I truly do not understand. Why on earth would you put a bone-dry glass container on a burner and turn it on, and then just walk away? And they couldn’t have been trying to make coffee and just forgot to pour water into the coffee maker because there also weren’t any grounds in the part where you put the coffee. So, seriously, what the heck, y’all? It doesn’t make any sense–unless it’s being done on purpose.
Ok, that is all.
Monday, December 10, 2007
See, recently they’ve really stepped up the monitoring of our innernet use at work, so I’m trying to minimize the time I spend online doing non-work related stuff. And then when I get home, well, things don’t work out for blogging there, either. First, all I do all day at work is read and think about what to write, so when I get home and have to read and think about what to write, I’m kind of burned out and my brain doesn’t cooperate with putting the words together.
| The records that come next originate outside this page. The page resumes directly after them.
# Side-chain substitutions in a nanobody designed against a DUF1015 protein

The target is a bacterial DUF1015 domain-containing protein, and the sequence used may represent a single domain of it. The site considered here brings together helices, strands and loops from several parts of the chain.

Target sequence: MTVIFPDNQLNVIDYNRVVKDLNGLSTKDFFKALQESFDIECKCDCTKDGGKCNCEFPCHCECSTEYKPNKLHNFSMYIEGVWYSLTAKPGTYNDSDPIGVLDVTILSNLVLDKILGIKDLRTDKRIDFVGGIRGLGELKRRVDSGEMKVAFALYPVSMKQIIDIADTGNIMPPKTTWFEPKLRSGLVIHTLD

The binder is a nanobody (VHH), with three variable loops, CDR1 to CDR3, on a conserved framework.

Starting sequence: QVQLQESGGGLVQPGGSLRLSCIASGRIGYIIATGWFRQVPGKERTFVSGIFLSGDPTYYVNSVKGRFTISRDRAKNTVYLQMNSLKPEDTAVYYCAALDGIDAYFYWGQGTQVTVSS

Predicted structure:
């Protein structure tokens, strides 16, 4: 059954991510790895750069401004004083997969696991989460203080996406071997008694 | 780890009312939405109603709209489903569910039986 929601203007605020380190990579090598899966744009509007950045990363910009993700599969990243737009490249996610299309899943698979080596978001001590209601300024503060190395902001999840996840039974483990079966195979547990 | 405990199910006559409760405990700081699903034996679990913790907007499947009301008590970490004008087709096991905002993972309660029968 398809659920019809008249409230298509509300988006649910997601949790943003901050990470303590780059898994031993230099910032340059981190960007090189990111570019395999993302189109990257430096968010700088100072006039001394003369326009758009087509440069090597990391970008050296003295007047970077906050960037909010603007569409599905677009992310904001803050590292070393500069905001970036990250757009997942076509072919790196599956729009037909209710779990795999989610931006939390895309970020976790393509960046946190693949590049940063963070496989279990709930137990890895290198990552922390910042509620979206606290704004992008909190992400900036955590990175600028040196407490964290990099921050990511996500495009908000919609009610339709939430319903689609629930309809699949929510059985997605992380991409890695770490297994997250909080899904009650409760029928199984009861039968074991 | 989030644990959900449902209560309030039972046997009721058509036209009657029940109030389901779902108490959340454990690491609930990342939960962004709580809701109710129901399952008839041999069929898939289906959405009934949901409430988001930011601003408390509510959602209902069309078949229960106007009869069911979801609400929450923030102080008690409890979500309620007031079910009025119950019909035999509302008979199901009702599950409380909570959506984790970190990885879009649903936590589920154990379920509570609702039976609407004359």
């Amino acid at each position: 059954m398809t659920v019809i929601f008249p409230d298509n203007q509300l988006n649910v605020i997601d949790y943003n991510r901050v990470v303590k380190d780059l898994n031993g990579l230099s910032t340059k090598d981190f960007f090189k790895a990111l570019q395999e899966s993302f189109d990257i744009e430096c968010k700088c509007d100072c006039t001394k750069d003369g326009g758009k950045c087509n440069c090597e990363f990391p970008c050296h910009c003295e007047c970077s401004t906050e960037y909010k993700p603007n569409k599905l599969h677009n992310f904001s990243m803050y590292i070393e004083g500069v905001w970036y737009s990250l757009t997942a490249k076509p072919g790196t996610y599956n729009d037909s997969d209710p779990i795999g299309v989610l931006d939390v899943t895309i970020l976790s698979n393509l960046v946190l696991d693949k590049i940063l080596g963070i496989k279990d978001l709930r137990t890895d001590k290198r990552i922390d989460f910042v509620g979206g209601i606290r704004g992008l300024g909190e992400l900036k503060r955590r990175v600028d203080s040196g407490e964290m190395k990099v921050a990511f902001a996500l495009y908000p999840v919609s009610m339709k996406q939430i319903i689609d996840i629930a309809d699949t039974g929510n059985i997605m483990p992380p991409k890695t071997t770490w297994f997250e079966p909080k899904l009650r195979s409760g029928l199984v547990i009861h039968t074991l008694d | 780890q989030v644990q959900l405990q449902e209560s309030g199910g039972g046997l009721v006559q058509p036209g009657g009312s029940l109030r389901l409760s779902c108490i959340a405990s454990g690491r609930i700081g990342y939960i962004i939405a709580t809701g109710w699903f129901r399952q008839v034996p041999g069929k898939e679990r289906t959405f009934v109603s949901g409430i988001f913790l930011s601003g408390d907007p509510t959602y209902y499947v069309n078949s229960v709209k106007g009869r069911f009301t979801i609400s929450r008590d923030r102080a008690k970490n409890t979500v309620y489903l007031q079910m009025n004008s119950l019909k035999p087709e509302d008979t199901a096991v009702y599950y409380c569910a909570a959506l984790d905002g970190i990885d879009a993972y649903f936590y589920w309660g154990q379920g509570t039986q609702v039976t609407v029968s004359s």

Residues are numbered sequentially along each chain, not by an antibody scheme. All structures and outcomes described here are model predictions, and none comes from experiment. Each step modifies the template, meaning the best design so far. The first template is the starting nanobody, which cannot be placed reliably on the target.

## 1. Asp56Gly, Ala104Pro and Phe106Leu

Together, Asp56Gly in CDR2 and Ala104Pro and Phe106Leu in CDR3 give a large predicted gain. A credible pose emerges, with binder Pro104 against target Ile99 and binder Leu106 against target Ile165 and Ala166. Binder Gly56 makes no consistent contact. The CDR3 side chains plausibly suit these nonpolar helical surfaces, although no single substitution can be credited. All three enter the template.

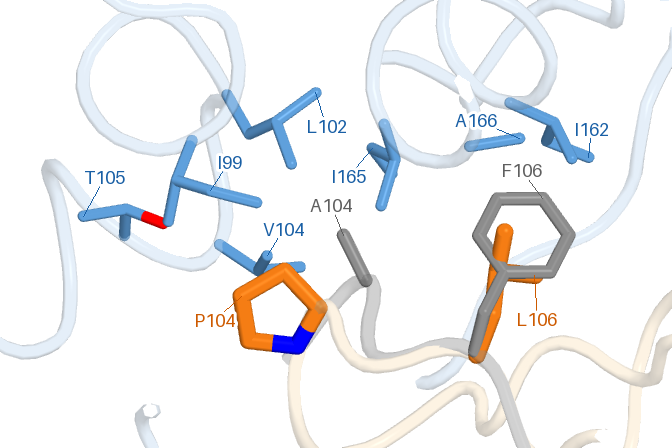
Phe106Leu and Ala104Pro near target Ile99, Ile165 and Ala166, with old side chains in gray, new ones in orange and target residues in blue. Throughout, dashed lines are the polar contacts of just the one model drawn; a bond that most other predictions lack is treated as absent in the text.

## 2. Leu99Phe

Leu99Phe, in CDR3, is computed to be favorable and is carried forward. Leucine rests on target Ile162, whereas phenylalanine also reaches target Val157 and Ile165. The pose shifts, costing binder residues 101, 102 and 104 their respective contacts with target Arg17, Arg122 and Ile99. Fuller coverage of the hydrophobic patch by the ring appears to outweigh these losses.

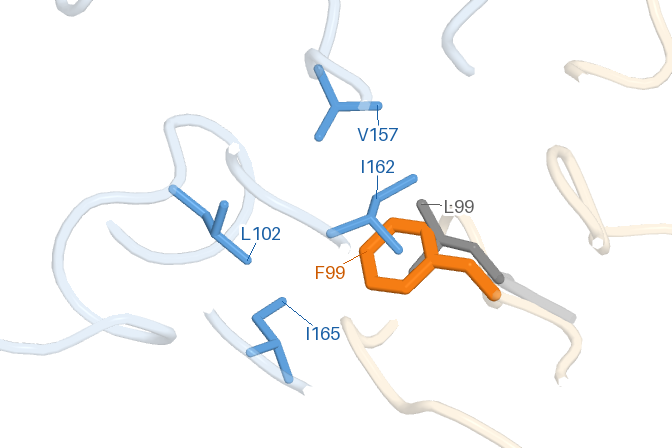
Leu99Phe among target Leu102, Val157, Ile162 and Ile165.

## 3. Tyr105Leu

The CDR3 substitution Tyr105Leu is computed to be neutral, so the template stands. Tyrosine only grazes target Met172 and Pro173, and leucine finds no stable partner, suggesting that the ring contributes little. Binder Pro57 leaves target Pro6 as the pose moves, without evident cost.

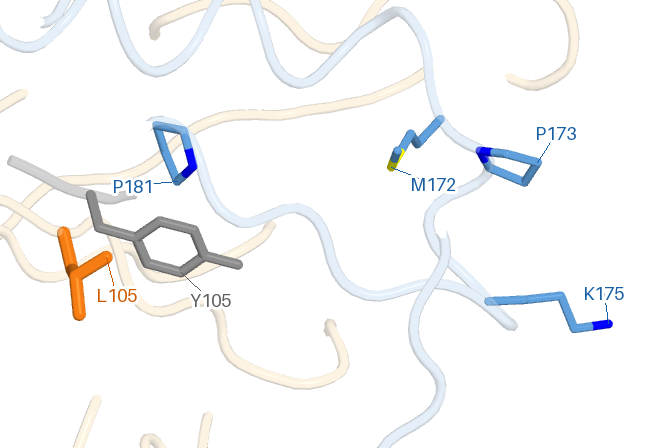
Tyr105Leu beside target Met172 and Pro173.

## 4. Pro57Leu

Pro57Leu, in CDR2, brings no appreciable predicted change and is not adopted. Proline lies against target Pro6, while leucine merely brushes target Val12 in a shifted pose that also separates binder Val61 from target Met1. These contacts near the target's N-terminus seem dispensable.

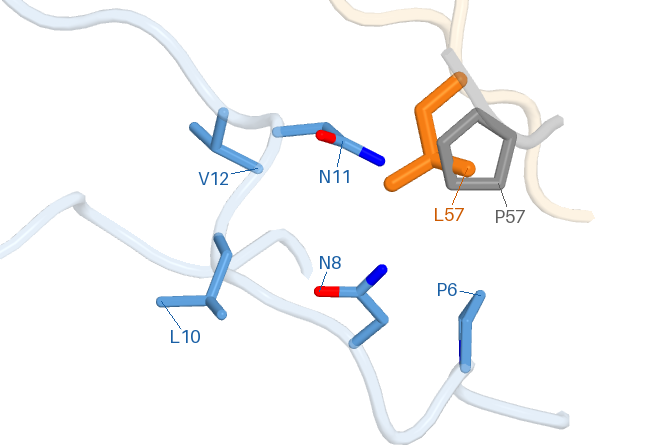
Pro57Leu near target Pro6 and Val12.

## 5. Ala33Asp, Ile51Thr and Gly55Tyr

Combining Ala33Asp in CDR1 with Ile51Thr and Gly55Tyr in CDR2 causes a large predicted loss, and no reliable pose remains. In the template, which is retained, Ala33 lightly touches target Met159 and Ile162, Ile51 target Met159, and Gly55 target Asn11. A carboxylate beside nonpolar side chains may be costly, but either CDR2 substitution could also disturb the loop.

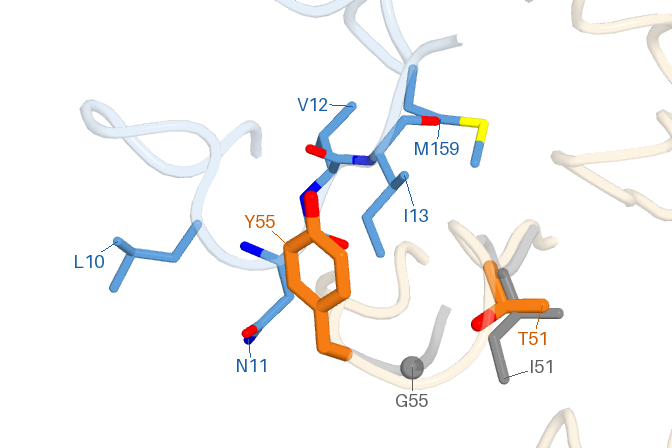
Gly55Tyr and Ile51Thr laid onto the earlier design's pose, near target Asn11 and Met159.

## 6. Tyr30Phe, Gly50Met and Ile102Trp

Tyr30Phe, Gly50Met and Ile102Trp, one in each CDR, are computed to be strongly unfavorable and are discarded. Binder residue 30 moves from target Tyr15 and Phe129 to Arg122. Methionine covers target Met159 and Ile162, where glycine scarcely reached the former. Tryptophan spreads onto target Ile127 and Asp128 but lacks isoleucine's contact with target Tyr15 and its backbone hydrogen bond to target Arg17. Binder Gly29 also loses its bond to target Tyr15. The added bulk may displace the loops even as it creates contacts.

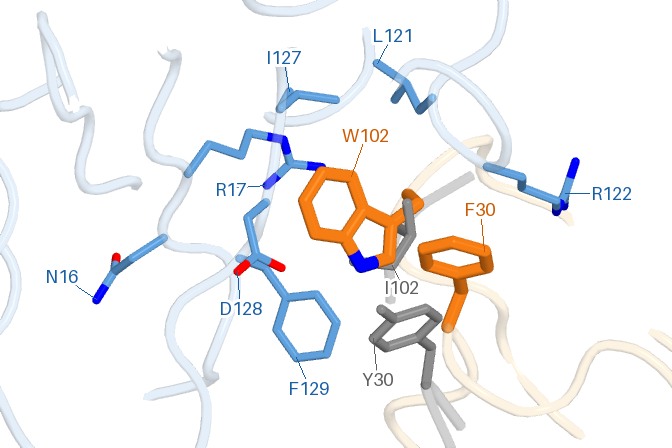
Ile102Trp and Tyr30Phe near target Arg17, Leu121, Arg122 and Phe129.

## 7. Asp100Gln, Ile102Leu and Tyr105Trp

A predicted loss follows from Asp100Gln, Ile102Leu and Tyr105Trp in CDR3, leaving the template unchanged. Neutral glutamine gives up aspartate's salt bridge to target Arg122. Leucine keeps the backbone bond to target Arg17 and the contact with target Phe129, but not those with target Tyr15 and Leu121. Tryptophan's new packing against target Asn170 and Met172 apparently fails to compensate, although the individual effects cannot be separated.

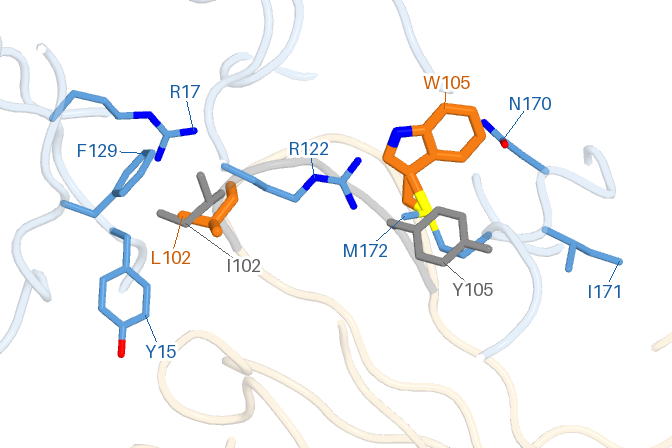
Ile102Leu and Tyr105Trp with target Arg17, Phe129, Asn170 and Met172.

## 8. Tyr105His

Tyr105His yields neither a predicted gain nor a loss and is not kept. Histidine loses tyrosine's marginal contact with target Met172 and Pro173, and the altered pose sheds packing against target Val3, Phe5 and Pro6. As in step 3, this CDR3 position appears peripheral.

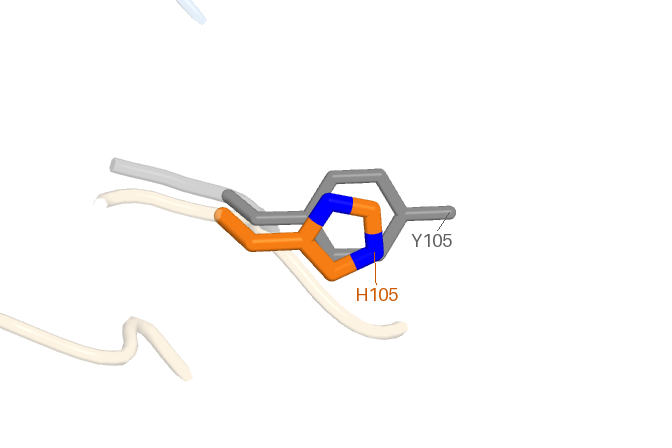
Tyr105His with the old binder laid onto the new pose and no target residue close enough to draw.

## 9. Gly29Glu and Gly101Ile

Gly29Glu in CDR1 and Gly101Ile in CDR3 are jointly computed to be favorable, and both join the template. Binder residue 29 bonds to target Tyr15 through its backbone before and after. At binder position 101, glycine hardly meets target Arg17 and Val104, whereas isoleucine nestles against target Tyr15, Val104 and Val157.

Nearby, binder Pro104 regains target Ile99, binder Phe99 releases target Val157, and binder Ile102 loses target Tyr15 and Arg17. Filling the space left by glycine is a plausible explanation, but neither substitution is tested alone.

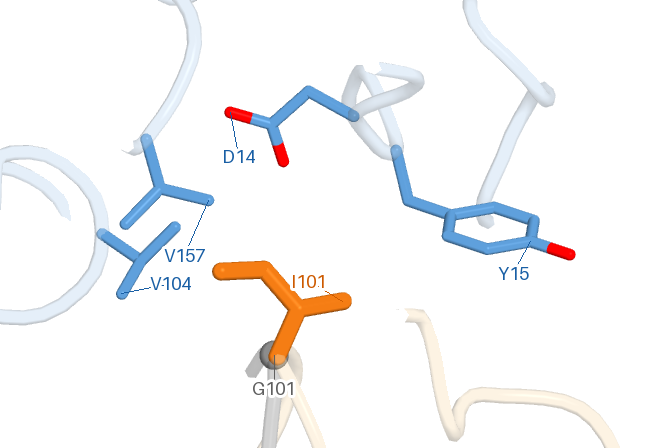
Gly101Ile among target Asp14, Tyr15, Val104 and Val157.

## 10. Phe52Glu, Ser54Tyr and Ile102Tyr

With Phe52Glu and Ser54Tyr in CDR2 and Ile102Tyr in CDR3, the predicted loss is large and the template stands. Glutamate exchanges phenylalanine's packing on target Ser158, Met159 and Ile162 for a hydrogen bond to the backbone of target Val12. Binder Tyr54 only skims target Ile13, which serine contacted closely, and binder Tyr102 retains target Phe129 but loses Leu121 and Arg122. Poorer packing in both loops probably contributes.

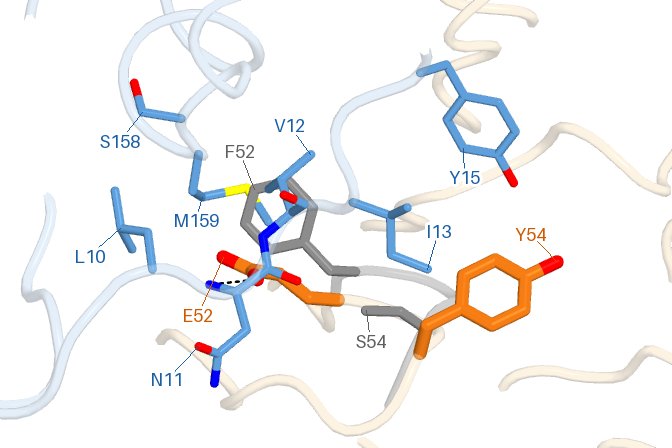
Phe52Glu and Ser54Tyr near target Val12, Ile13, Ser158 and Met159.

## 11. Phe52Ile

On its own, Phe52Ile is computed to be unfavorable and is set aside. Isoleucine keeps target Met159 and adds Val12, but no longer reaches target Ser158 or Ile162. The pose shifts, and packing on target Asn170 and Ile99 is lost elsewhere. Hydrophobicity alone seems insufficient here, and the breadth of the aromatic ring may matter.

Also, starting around Thanksgiving, I developed a cold, or my allergies got really bad, not sure which, but whichever it was, it involved lots and lots of kleenex. So I just kind of sat around once I got home and did nothing but watch t.v. Then rr had a bunch of projects and work all needing to be done at the same time, and that involved the use of the computer.
Then we found out that one of our cats’ cancer had come back, so we had to deal with medicating her, and I spent so much time worrying about it that I just couldn’t face reading about other people’s lives. And this past Tuesday, we found out that in just that week, her cancer had progressed so far that there was really nothing to do but put her out of her misery. And then rr and I came home and ate a bunch of cookies and cried. That took a few days to bounce back from. And this past weekend, I ran around like crazy trying to do all the stuff I haven’t done in a month or two.
So that’s what’s going on with me. But hopefully, soon, I’ll be back around. I hope that you’ve all written interesting stuff so I have something good to read!